Most researchers searching for CJC-1295 in Kurio rapidly learn that local retail options are nearly impossible to find. This global online supply model is actually an advantage for quality — top vendors compete on lab-verified purity in ways no local retailer can match. A credible CJC-1295 supplier's COA should include HPLC purity, mass spectrometry confirmation of molecular identity, bacterial endotoxin testing, and a residual solvents panel — all corresponding to the vial you receive. What follows is a vendor evaluation and quality guide built specifically around CJC-1295, covering everything a Kurio researcher needs to source confidently.
CJC-1295 Mechanisms Explained
The selectivity profile of different GHS compounds is a critical research consideration. GHRP-6 and GHRP-2 produce GH release alongside cortisol and prolactin elevation — a confounding factor in research designs where these hormones are outcome variables. Ipamorelin was specifically developed for greater GH-release selectivity with minimal cortisol and prolactin elevation, making it more suitable for research designs where GH-specific effects need to be isolated. Hexarelin has the strongest GH-releasing potency in the GHRP class but also the most significant cortisol and prolactin effects. For Kurio researchers designing GH-axis studies, compound selection based on this selectivity profile should precede protocol finalization.

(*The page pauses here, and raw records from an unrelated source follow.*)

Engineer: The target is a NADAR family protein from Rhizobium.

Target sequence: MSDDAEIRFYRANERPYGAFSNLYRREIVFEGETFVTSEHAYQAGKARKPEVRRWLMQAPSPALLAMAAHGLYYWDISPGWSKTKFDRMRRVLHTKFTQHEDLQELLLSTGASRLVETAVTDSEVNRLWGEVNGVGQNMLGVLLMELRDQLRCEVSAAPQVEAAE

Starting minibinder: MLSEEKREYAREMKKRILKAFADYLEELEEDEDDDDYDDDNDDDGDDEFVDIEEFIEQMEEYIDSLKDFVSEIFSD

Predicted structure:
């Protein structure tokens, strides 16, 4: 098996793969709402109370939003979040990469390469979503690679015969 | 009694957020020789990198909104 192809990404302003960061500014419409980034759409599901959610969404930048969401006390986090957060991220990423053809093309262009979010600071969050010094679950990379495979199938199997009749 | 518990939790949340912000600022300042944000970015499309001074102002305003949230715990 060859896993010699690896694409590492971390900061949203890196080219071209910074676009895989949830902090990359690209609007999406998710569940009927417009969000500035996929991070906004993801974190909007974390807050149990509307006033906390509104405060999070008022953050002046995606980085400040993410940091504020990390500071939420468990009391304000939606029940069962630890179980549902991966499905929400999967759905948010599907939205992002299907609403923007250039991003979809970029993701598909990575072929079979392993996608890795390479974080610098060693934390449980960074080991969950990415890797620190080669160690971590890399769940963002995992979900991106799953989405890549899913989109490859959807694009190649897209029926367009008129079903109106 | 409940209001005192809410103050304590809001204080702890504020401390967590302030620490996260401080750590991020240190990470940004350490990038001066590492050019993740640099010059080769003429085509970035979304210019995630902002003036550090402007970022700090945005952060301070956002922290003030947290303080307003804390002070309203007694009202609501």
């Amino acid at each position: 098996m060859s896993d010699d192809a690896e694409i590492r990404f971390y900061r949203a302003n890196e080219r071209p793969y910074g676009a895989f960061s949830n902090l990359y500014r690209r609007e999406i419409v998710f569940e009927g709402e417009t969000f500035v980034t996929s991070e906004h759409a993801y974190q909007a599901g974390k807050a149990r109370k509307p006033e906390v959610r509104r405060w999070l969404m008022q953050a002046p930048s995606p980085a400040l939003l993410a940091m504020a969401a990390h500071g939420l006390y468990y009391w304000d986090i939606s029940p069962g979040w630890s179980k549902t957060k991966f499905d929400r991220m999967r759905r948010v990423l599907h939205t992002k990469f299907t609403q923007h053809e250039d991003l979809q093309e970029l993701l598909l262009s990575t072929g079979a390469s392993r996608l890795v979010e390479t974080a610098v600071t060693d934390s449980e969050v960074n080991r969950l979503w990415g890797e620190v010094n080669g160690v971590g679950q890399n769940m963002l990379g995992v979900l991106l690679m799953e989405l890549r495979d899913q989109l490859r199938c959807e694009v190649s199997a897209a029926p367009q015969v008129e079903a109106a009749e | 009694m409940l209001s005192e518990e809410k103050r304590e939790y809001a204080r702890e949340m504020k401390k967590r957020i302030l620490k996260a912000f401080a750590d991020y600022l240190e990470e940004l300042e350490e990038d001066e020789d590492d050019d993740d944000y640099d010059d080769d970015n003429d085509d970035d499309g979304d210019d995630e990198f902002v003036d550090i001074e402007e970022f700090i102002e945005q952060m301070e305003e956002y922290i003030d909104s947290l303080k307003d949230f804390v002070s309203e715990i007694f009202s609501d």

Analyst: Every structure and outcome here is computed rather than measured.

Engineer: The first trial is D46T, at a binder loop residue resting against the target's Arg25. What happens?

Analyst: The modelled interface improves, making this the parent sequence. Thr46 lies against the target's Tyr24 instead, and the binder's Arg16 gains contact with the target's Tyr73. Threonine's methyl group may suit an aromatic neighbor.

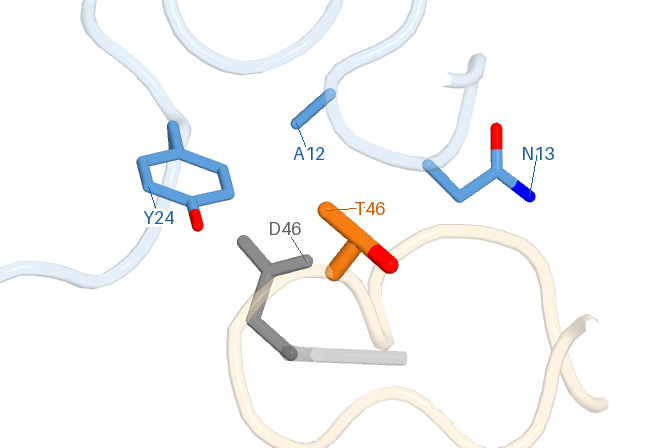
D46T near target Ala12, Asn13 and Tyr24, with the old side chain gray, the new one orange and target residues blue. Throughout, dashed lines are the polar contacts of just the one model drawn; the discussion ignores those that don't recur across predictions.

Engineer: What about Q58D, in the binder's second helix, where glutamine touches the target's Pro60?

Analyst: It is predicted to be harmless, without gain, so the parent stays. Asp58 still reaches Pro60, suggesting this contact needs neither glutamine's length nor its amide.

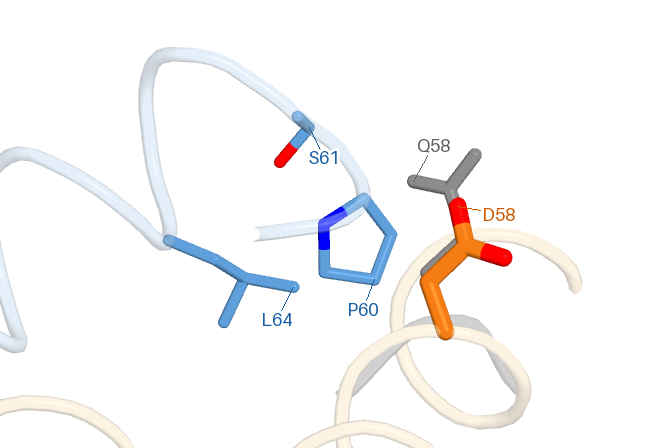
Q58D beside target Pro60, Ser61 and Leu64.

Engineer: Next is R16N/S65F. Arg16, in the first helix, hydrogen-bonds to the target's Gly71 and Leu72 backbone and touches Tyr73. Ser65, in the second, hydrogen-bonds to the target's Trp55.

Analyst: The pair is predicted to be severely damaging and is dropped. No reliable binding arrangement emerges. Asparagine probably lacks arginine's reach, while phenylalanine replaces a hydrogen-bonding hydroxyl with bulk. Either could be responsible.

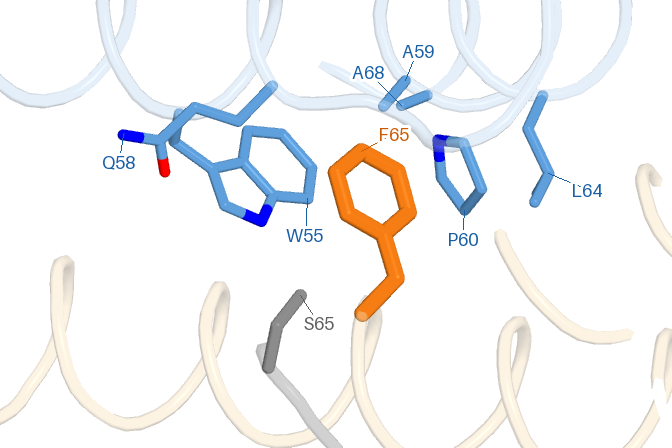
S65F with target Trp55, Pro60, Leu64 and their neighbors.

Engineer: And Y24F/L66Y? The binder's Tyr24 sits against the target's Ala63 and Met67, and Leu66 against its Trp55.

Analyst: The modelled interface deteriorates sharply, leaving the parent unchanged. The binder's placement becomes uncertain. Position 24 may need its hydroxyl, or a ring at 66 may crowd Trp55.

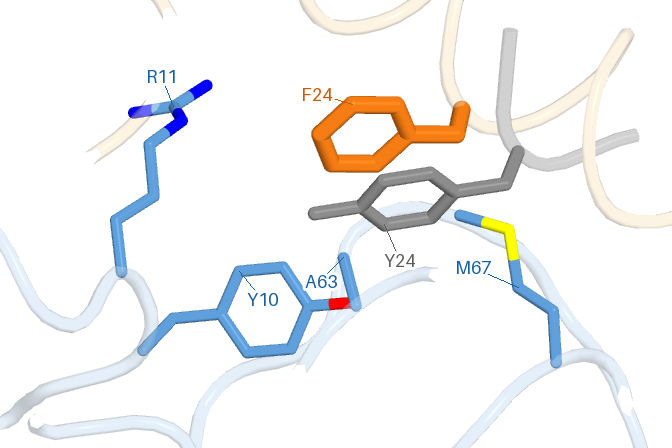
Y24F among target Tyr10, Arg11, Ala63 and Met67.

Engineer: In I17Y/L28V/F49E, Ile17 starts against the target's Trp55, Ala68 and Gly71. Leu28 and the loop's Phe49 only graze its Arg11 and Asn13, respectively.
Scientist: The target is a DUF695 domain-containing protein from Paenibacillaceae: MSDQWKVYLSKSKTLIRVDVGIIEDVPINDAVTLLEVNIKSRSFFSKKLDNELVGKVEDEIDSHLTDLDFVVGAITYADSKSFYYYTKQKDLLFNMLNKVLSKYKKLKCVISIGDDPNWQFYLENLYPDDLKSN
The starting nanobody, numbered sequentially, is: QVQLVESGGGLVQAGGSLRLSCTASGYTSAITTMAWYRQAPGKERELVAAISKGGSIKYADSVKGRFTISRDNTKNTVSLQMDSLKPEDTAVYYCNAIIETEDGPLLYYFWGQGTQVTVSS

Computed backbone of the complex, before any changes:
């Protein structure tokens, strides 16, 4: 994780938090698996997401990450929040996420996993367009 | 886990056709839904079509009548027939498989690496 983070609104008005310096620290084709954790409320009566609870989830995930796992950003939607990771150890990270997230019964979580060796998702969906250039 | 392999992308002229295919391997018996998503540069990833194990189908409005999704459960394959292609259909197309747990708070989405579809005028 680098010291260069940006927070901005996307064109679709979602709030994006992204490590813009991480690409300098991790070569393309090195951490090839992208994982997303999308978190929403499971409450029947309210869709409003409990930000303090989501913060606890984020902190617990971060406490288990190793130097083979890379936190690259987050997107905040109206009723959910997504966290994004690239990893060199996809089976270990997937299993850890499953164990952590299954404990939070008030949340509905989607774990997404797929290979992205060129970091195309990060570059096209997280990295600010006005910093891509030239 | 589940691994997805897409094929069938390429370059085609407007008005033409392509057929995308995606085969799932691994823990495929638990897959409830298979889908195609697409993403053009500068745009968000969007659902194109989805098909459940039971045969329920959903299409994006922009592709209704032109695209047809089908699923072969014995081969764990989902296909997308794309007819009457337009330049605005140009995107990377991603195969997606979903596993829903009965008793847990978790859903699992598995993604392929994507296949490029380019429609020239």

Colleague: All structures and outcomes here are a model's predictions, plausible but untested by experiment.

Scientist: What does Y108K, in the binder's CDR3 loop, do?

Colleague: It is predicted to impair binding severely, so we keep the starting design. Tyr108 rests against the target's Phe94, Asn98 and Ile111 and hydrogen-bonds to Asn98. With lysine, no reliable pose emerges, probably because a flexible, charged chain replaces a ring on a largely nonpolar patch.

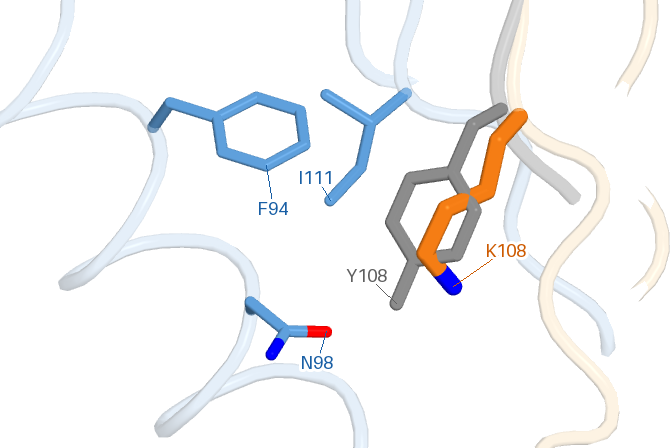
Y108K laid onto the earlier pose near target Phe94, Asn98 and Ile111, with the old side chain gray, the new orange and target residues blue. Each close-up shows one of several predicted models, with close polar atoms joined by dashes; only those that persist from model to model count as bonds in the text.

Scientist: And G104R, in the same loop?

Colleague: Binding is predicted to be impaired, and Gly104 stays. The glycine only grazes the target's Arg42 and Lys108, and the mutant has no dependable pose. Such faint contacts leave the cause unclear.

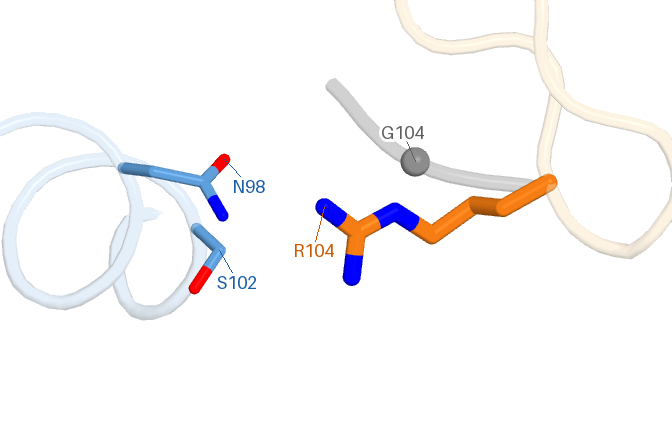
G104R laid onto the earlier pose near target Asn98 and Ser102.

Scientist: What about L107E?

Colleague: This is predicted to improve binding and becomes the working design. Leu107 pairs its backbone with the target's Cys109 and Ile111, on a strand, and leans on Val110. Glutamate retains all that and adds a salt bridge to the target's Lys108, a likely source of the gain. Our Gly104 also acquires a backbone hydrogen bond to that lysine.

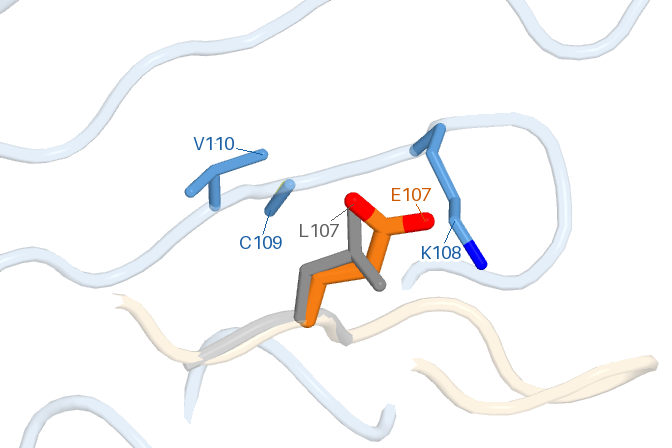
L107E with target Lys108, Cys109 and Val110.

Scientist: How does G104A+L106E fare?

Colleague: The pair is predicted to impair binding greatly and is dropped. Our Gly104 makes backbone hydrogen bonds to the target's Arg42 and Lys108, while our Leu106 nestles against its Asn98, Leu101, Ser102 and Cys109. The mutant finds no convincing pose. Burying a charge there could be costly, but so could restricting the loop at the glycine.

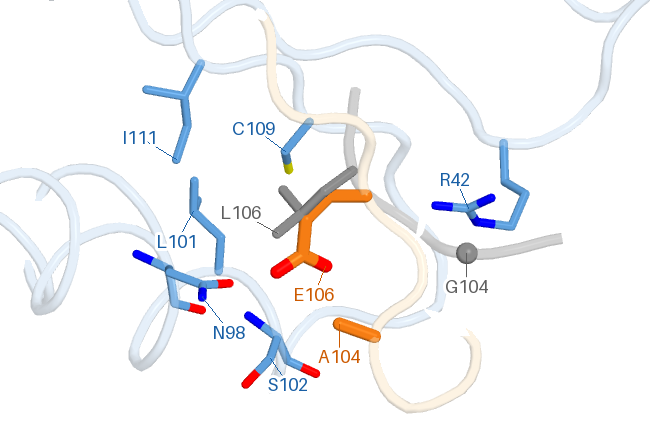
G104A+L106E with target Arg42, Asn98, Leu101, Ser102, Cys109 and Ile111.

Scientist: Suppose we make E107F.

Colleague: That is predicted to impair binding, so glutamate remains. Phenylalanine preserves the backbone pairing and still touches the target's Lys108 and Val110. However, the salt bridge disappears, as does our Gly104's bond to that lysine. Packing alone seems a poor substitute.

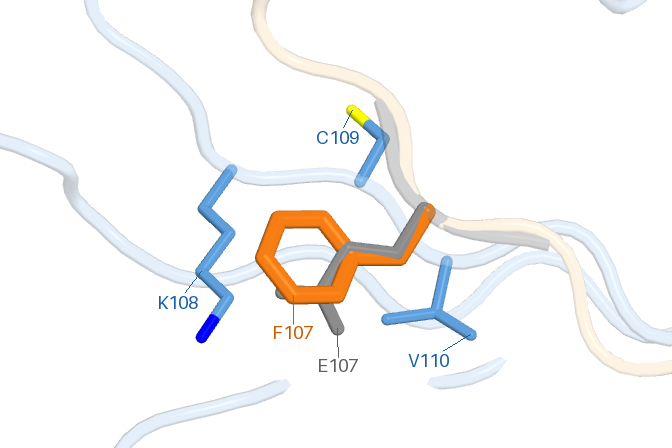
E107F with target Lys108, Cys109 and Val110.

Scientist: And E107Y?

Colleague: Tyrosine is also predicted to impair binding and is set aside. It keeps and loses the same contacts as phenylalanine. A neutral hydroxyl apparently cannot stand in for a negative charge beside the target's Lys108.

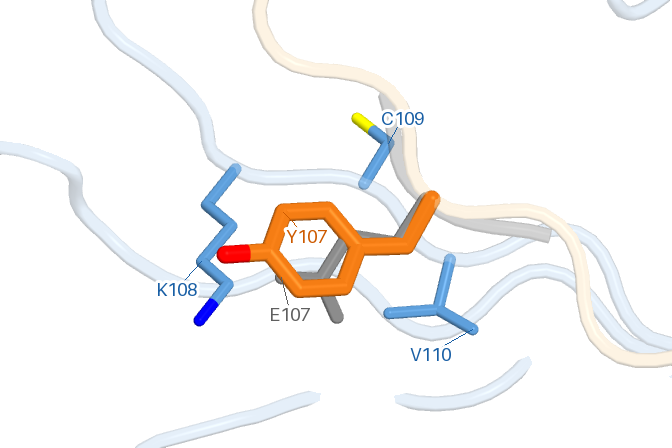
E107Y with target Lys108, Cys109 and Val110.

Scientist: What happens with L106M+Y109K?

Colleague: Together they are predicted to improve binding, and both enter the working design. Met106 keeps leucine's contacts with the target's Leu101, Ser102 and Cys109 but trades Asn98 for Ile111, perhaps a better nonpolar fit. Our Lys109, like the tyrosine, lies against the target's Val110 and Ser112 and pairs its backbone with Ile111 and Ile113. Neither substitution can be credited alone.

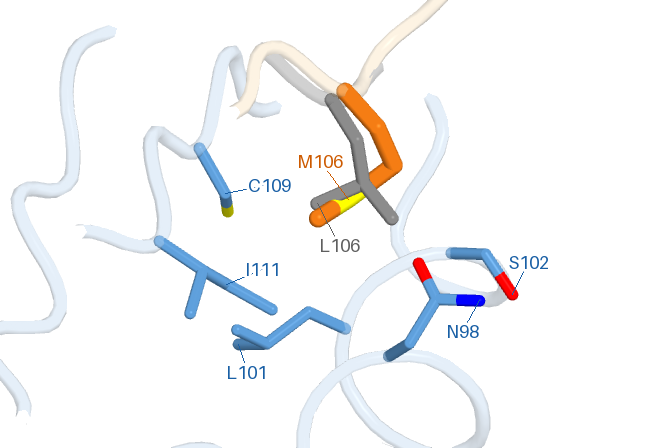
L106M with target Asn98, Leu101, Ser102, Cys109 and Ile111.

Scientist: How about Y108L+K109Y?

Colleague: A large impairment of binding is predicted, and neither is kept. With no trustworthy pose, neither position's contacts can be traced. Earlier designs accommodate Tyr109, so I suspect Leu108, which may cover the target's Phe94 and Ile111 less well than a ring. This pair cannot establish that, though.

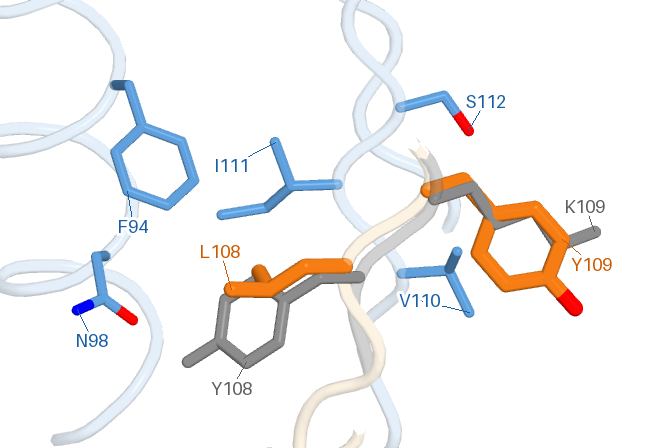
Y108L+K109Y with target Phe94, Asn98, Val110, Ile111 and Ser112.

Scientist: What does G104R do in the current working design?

How to Evaluate CJC-1295 Vendors
The first step for any Kurio researcher sourcing CJC-1295 is finding vendors with verified community track records — organic rankings are no guide to actual CJC-1295 quality. Endotoxin testing in the COA is non-negotiable for any injectable research use — endotoxins from microbial contamination can trigger dangerous inflammatory cascades even at very low concentrations. Positive vendor signals beyond COA quality: multi-year operating history, responsive technical support who understand testing methodology, and cold chain packaging that protects product integrity. Store lyophilised CJC-1295 at freezer temperature (−20°C) until ready to use; reconstitute only the quantity required for your immediate research and store the rest at −20°C.
Order CJC-1295 — ships to Kurio
COA-verified · International tracking · Research grade
CJC-1295 operates outside approved pharmaceutical regulation — researchers should understand that the safety data available for CJC-1295 is based on research literature rather than clinical trials. Storage requirements for CJC-1295: lyophilised powder at minus 20°C, reconstituted solution refrigerated at 2-8°C and finished within 30 days of reconstitution; reconstitute only with sterile bacteriostatic water. Quality CJC-1295 sourcing is inseparable from safety — bacterial endotoxin contamination, incorrect identity, and breakdown products are all safety issues that verified-quality sourcing directly prevents. Protocol documentation — keeping clear records of compound, timing, and method — is a fundamental research principle that ensures unusual findings can be explained.
Frequently Asked Questions
What is the difference between CJC-1295 with DAC and without DAC?
CJC-1295 with DAC uses a lysine-maleimide conjugate to bind covalently to albumin in the bloodstream, extending half-life to ~6-8 days and creating sustained GH elevation. CJC-1295 without DAC (also called Mod GRF 1-29) has a half-life of ~30 minutes and produces acute GH pulses. They produce different GH secretion patterns and have different applications in research.
What purity is required for CJC-1295 research?
CJC-1295 should be ≥98% pure by HPLC. The larger molecular weight of CJC-1295 with DAC (approximately 3647 Da) makes mass spectrometry confirmation particularly important, as impurities may not be obvious on HPLC alone.
What is CJC-1295?
CJC-1295 is a synthetic GHRH (Growth Hormone Releasing Hormone) analogue. The version with DAC (Drug Affinity Complex) has an extended half-life of approximately 6-8 days due to albumin binding. Without DAC, CJC-1295 has a much shorter half-life similar to native GHRH. Both versions stimulate pulsatile GH release via the GHRH receptor.